Sorry for the delayed reply; I was out of town over the weekend. I hope it's not too late to address a few of the points in your responses.
I speak of a machine in its generic sense; As a contrivance to help us do work. Don't take me wrong, but I love science fiction; especially Frank Herbert novels.
I already responded to this, but it occurred to me only later that we may have had a miscommunication here.
The Selfish Gene is not a science fiction novel; it is a nonfiction book about evolutionary biology by Richard Dawkins, an Oxford zoologist. The main point of the book is that evolution is in most cases best explained in terms of the differential reproduction of genes, not organisms, and that organisms are best viewed as "survival machines" developed by natural selection for the purpose of protecting the genes and facilitating their reproduction. In one of the book's better known passages, Dawkins writes:
Now [the genes] swarm in huge colonies, safe inside gigantic lumbering robots, sealed off from the outside world, communicating with it by tortuous indirect routes, manipulating it by remote control.
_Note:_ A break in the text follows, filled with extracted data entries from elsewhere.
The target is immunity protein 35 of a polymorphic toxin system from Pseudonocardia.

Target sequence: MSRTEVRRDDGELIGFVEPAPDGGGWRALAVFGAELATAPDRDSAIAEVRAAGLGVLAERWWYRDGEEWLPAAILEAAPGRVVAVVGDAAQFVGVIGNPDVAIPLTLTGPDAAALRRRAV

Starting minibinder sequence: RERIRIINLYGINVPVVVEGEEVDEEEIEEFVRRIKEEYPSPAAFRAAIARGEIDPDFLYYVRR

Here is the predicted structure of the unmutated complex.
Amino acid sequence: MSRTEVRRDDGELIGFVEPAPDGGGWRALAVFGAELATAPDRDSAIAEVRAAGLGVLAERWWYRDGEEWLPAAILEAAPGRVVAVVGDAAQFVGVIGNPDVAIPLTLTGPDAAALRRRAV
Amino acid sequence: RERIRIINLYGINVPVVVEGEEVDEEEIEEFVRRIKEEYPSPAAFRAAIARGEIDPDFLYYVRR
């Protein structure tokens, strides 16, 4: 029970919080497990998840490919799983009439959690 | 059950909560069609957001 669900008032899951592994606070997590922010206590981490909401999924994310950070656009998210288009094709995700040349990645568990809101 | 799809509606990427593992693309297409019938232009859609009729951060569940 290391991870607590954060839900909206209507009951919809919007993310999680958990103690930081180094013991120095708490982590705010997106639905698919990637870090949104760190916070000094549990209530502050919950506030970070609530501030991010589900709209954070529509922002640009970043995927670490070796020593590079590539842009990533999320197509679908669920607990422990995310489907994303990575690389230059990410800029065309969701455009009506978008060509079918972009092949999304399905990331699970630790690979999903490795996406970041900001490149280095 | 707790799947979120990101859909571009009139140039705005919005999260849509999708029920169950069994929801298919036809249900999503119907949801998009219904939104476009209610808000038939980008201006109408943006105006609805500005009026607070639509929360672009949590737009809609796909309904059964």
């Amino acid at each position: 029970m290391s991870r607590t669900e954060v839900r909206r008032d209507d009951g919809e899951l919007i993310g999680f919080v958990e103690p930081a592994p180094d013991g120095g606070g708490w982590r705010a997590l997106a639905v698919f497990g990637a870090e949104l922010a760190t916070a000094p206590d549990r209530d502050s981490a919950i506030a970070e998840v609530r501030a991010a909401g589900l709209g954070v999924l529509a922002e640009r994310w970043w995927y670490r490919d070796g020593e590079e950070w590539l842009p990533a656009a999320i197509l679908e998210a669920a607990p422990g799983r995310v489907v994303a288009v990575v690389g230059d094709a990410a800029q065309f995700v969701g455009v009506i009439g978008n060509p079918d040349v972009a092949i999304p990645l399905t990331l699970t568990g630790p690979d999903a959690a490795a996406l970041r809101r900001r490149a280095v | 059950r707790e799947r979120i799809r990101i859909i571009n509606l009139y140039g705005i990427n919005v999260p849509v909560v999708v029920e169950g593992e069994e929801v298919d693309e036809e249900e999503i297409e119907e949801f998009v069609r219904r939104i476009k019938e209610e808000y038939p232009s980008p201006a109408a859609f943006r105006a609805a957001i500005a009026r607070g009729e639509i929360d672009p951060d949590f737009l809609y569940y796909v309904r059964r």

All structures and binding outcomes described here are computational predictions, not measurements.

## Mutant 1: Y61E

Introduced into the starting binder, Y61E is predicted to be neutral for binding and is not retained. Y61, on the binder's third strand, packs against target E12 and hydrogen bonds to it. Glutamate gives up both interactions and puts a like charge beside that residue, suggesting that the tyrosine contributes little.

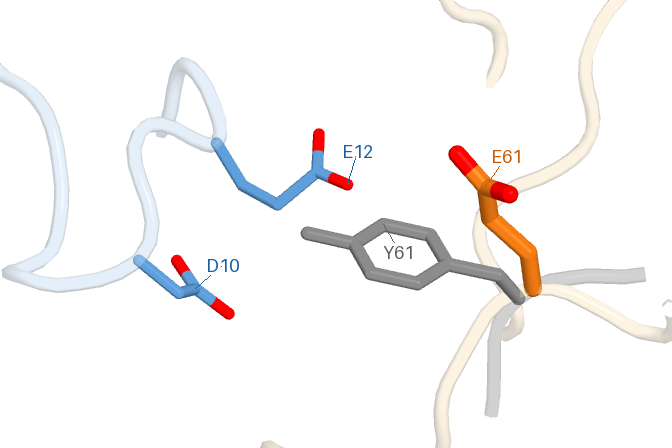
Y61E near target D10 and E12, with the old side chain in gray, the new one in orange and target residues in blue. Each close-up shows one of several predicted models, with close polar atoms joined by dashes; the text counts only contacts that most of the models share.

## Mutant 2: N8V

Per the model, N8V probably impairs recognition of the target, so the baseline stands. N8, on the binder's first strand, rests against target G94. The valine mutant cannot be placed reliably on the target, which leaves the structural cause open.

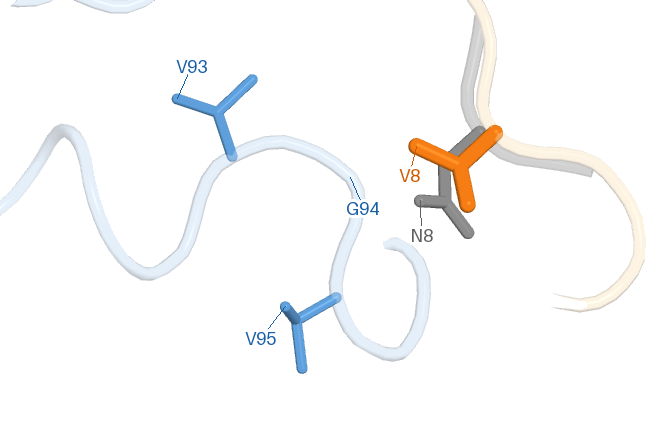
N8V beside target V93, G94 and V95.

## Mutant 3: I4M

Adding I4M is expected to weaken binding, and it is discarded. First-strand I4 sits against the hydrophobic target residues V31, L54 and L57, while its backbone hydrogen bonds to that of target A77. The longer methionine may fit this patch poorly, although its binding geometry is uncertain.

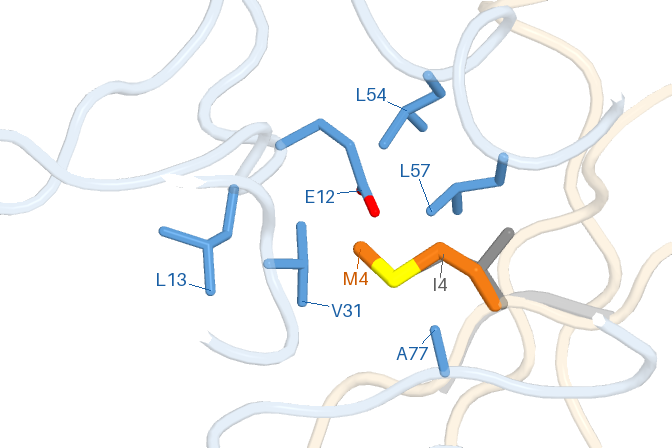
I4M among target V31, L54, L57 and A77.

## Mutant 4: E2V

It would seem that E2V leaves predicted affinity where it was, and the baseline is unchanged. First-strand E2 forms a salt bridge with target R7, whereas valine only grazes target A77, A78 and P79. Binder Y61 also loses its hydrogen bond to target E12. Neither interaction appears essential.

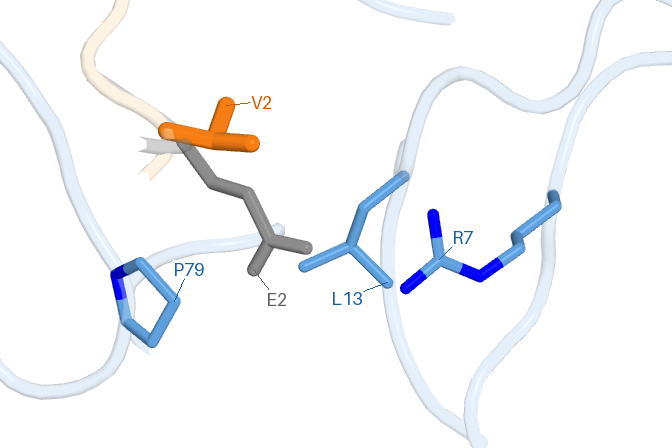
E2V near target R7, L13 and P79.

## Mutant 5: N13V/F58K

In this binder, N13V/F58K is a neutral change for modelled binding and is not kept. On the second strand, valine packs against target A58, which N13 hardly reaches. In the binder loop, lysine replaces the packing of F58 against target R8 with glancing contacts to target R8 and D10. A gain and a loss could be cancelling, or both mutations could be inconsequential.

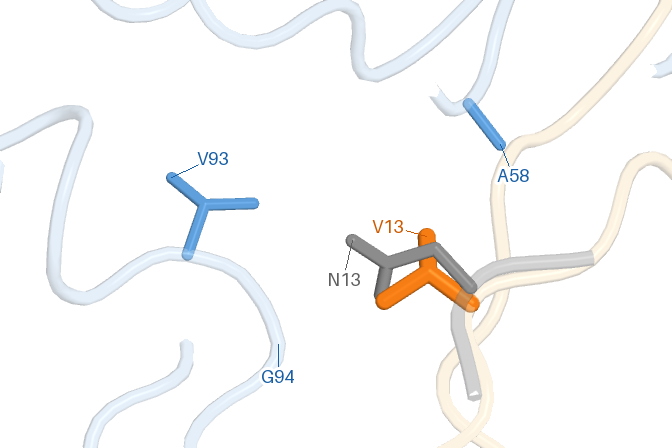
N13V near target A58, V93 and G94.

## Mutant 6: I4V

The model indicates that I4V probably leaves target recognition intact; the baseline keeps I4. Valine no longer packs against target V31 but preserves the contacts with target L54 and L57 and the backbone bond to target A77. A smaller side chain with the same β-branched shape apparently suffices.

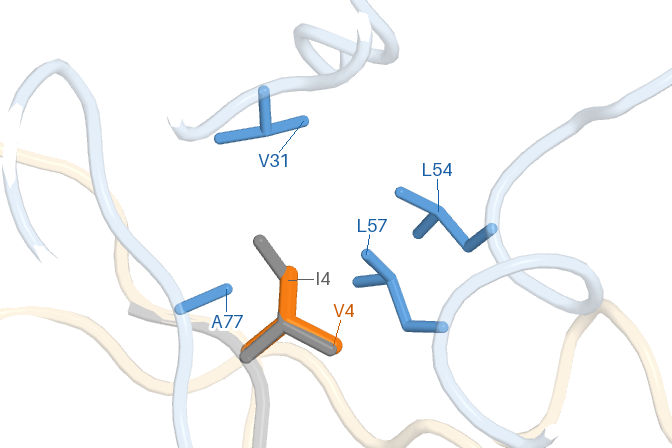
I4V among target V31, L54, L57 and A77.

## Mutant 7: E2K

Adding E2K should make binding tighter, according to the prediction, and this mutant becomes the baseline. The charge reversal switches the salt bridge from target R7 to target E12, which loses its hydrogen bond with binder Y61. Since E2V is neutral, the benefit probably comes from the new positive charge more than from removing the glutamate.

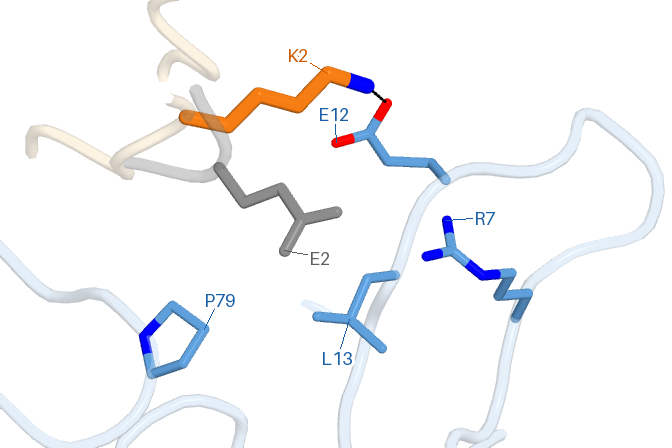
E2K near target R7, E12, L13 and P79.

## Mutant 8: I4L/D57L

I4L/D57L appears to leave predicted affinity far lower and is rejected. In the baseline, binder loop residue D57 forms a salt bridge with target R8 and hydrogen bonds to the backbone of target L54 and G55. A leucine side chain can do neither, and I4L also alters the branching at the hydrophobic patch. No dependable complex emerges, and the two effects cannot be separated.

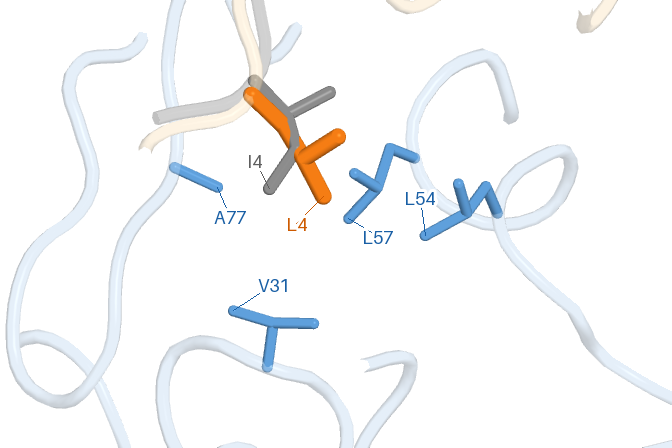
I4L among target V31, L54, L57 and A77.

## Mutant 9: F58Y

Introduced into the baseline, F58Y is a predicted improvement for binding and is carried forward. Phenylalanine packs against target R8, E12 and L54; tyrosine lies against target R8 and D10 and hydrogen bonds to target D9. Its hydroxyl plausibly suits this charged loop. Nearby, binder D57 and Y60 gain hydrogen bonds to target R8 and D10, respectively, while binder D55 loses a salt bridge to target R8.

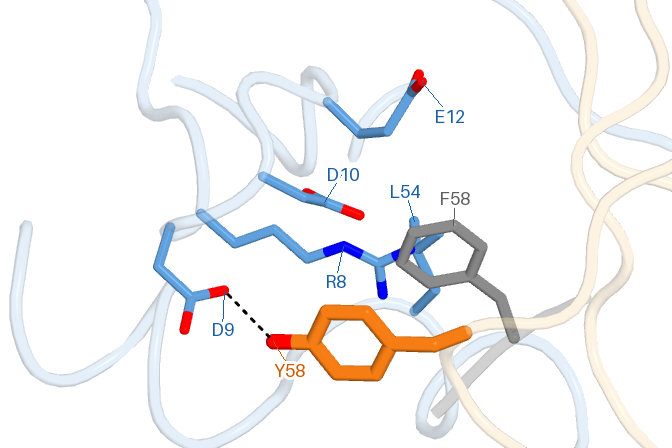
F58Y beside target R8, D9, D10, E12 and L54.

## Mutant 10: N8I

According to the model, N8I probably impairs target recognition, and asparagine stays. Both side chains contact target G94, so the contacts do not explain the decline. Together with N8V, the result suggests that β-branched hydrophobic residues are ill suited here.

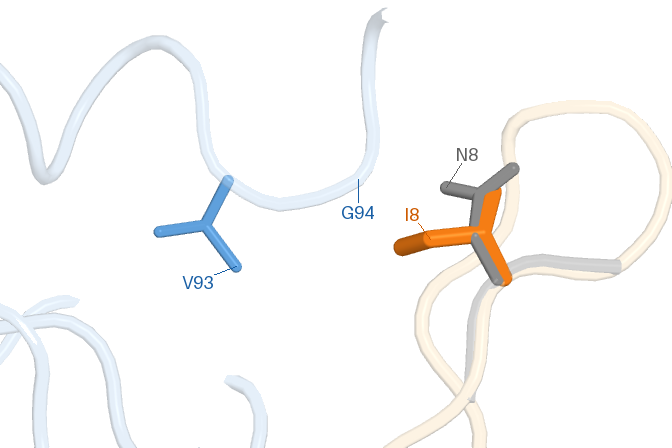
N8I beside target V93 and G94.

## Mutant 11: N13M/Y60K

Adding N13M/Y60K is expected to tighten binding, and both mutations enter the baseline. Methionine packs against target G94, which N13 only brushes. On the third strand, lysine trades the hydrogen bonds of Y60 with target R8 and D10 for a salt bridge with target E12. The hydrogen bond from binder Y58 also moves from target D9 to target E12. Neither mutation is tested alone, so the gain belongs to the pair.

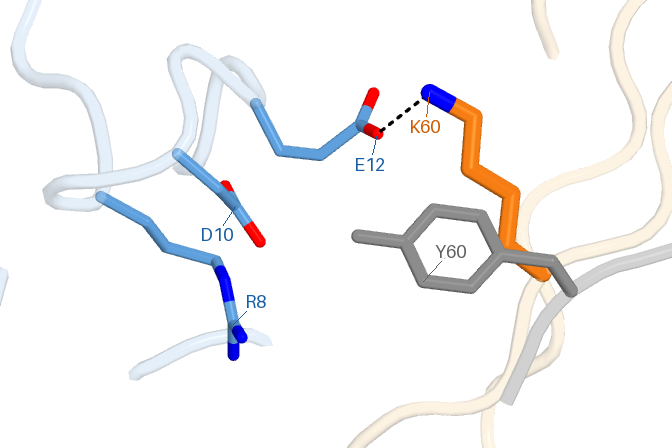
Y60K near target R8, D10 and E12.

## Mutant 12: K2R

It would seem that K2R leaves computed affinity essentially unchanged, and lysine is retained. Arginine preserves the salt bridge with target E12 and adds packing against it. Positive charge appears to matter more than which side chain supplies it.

They are in you and in me; they created us, body and mind; and their preservation is the ultimate rationale for our existence.
Thus, in Dawkins's view, and the view of at least a fair number of modern evolutionary biologists, organisms are literally living machines developed for the purpose of protecting the self-replicating genes that created them; this was the point of my post to whicn you responded above.
So I won't say it's impossible, I'll just say it's improbable. If it takes millions of years for a biological machine to gain consciousness, then I will agree it will take millions of years for our machines.
You're overlooking the vitally important fact that, unlike biological intelligence, artificial intelligence will be created by an intelligent designer (or, actually, a large number of intelligent designers working toward a common goal) rather than by the blind process of natural selection. The effect of consciousness that took nature billions of years to achieve can certainly be achieved much more quickly by an intelligent agent with the power of foresight. I haven't the expertise to make an informed judgment as to how soon we might expect to achieve bona fide artificial consciousness, but I wouldn't be surprised to see it in our lifetime (assuming that technology progresses at the present rate), and certainly do not expect it to take millions of years.
Ok. You're way over my head now. I only reduce the problem to it's basic level due to my limited knowledge. I'm ignorant enough to think that hunks of metal can't reason. That's all.
We're all ignorant of a great many things, but ignorance and sarcasm are not a defense when maintaining a discredited view. Your point here seems to be that the idea of consciousness emerging from the exchange of electrical signals between microchips seems counterintuitive and implausible. Is it any more intuitive or plausible that consciousness could emerge from the exchange of electrical signals between hunks of protein and water? Science has long since established that it does.